Moïse spoke with Local 10 News anchor Calvin Hughes in May as the opposition was holding rallies and protests day after day, calling for him to resign.
Hughes said he traveled with the presidential motorcade to various parts of the country as Moïse wanted to show him what he believed were his successes.
Hughes said Moïse had heavy security, but there had been multiple assassination attempts on his life beginning when he was first elected president.
While the country has been unstable for some time, Hughes said he believes the president’s killing will create a lot of panic and more unrest in Haiti.
The nation of more than 11 million people had grown increasingly unstable and disgruntled under Moïse’s rule.
Its economic, political and social woes have deepened, with gang violence spiking heavily in the capital of Port-au-Prince, inflation spiraling and food and fuel becoming scarcer at times in a country where 60% of the population makes less than $2 a day.

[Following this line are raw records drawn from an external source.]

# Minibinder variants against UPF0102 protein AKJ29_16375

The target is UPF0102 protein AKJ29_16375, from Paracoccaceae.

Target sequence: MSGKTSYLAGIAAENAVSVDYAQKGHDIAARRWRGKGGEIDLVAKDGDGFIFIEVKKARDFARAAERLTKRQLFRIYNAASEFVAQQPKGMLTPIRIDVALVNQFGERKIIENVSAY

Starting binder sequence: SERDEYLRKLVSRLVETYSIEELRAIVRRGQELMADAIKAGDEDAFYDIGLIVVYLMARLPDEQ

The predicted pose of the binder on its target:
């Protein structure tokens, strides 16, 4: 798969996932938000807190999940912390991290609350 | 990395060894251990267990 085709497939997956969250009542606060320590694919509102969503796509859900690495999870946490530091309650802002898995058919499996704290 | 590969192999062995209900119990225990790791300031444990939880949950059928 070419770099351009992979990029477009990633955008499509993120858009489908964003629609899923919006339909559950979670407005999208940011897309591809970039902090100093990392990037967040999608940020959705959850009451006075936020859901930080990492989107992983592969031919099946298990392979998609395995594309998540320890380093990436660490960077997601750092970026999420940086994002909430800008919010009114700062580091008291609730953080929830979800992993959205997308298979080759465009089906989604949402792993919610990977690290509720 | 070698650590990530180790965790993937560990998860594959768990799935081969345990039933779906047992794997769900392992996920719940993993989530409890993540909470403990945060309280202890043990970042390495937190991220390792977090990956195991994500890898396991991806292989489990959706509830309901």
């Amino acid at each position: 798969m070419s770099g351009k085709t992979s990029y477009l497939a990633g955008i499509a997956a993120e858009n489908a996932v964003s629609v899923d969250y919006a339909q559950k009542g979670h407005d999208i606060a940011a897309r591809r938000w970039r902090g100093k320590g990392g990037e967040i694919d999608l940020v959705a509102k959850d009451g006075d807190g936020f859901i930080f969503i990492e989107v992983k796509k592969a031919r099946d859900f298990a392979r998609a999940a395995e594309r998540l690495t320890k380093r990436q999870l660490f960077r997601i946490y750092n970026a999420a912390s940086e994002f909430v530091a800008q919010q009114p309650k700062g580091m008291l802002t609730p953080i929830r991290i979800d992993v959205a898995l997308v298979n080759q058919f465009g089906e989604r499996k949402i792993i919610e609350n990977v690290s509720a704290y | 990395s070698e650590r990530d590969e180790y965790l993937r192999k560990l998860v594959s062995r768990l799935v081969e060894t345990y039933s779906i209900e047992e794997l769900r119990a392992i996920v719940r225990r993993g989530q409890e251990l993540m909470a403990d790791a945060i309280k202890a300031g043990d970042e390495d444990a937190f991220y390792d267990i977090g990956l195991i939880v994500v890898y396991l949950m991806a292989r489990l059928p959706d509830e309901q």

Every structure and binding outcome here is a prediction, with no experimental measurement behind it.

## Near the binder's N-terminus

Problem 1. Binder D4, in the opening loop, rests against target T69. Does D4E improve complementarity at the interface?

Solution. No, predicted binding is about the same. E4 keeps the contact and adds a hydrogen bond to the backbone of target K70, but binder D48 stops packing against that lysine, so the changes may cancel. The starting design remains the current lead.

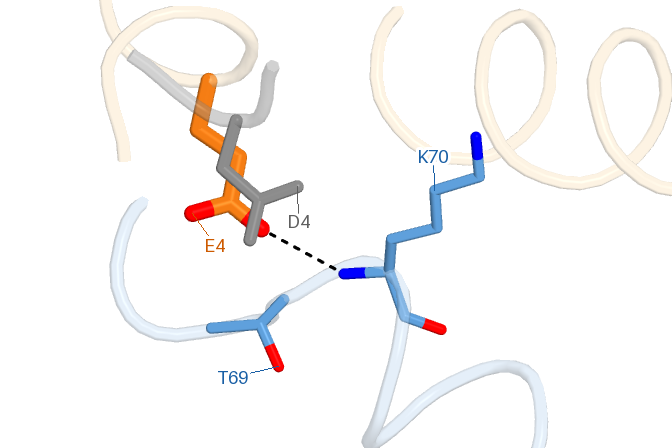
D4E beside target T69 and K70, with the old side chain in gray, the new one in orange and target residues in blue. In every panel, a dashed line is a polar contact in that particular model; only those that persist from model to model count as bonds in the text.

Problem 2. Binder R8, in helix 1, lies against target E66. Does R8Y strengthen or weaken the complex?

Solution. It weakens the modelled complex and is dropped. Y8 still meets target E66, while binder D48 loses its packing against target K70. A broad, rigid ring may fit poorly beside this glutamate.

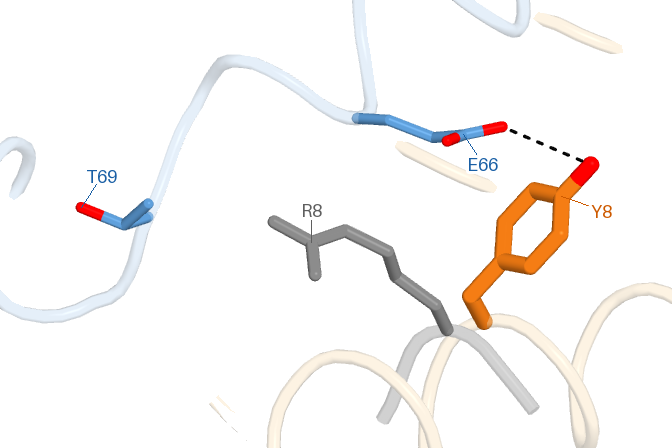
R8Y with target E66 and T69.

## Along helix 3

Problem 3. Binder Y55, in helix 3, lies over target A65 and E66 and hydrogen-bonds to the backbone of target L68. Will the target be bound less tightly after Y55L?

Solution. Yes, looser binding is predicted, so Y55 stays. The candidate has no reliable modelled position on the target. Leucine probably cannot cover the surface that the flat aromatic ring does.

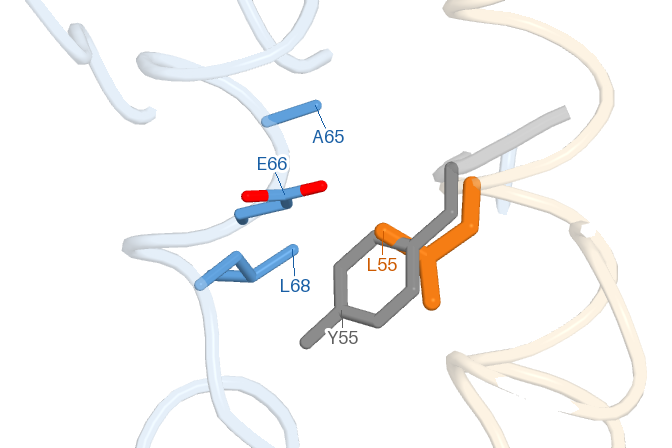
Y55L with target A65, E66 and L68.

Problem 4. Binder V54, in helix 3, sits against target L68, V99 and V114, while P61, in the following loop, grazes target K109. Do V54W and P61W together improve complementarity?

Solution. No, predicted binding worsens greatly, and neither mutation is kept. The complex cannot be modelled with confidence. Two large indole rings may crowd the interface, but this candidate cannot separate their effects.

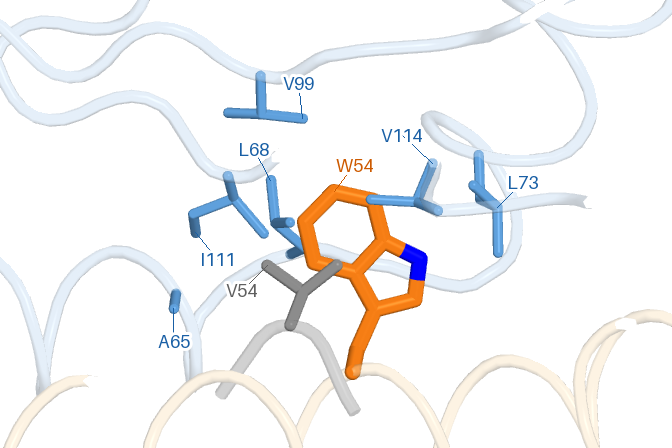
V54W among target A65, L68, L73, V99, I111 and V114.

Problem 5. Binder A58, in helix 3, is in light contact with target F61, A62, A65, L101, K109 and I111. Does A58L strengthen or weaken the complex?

These troubles come as Haiti still tries to recover from the devastating 2010 earthquake and Hurricane Matthew that struck in 2016.
Moïse had been ruling by decree for more than a year after the country failed to hold elections, which led to Parliament being dissolved.
Opposition leaders have accused him of seeking to increase his power, including approving a decree that limited the powers of a court that audits government contracts and another that created an intelligence agency that answers only to the president.
In recent months, opposition leaders demanded that he step down, arguing that his term legally ended in February 2021.
Moïse and supporters maintained that his term began when he took office in early 2017, following a chaotic election that forced the appointment of a provisional president to serve during a year-long gap.
In his last post to Twitter, Moïse said he was naming Ariel Henry for the seat of Prime Minister.
J’ai nommé le citoyen Ariel Henry au poste de Premier Ministre. Il aura à former un gouvernement d’ouverture incluant les forces vives de la Nation, résoudre le problème criant de l’insécurité et accompagner le CEP pour la réalisation des élections générales et du référendum. pic.twitter.com/w5qSOjncSJ— Président Jovenel Moïse (@moisejovenel) July 5, 2021
“He will have to form an open government, including the vital forces of the nation, solve the problem of insecurity and accompany the CEP for the realization of the general elections and the referendum,” Moïse wrote in Creole.
The presidential and legislative elections in Haiti are scheduled to be held this year on Sept. 26. A constitutional referendum will also be held on that date. It had been postponed twice, in part because of the coronavirus pandemic.
Below is the prime minister’s full statement on the president’s assassination:
“It is with deep sorrow that the Government of Haiti can confirm that President Moise has been assassinated. The attack occurred at the president’s personal residence at around 1:00am on July 7th. Although details are still emerging, at this time it can be confirmed that this was a highly coordinated attack by a highly trained and heavily armed group. Further details on the situation will be provided as soon as possible and we will ensure that those responsible for this heinous act are swiftly brought to justice.
“Haiti has lost a true statesman who was committed to progressing our country’s democratic transition and fighting corruption. President Moise believed that Haiti could become a beacon of democracy and worked tirelessly to address serious systemic failures within Haiti, including reform of the constitution. He sought to distance himself from polarized Haitian politics and deliver lasting, meaningful change for the country in the face of powerful forces of resistance.
“We urge Haitians to show restraint and maintain a peaceful environment over the coming days. We also call on the international community to launch an investigation into the assassination and for the United Nations to hold a Security Council meeting on Haiti as soon as possible.
“President Moise died in defence of democracy and we have a duty to ensure his legacy is honored. Our thoughts and prayers are with the entire nation, and with the family of the President and the First Lady.”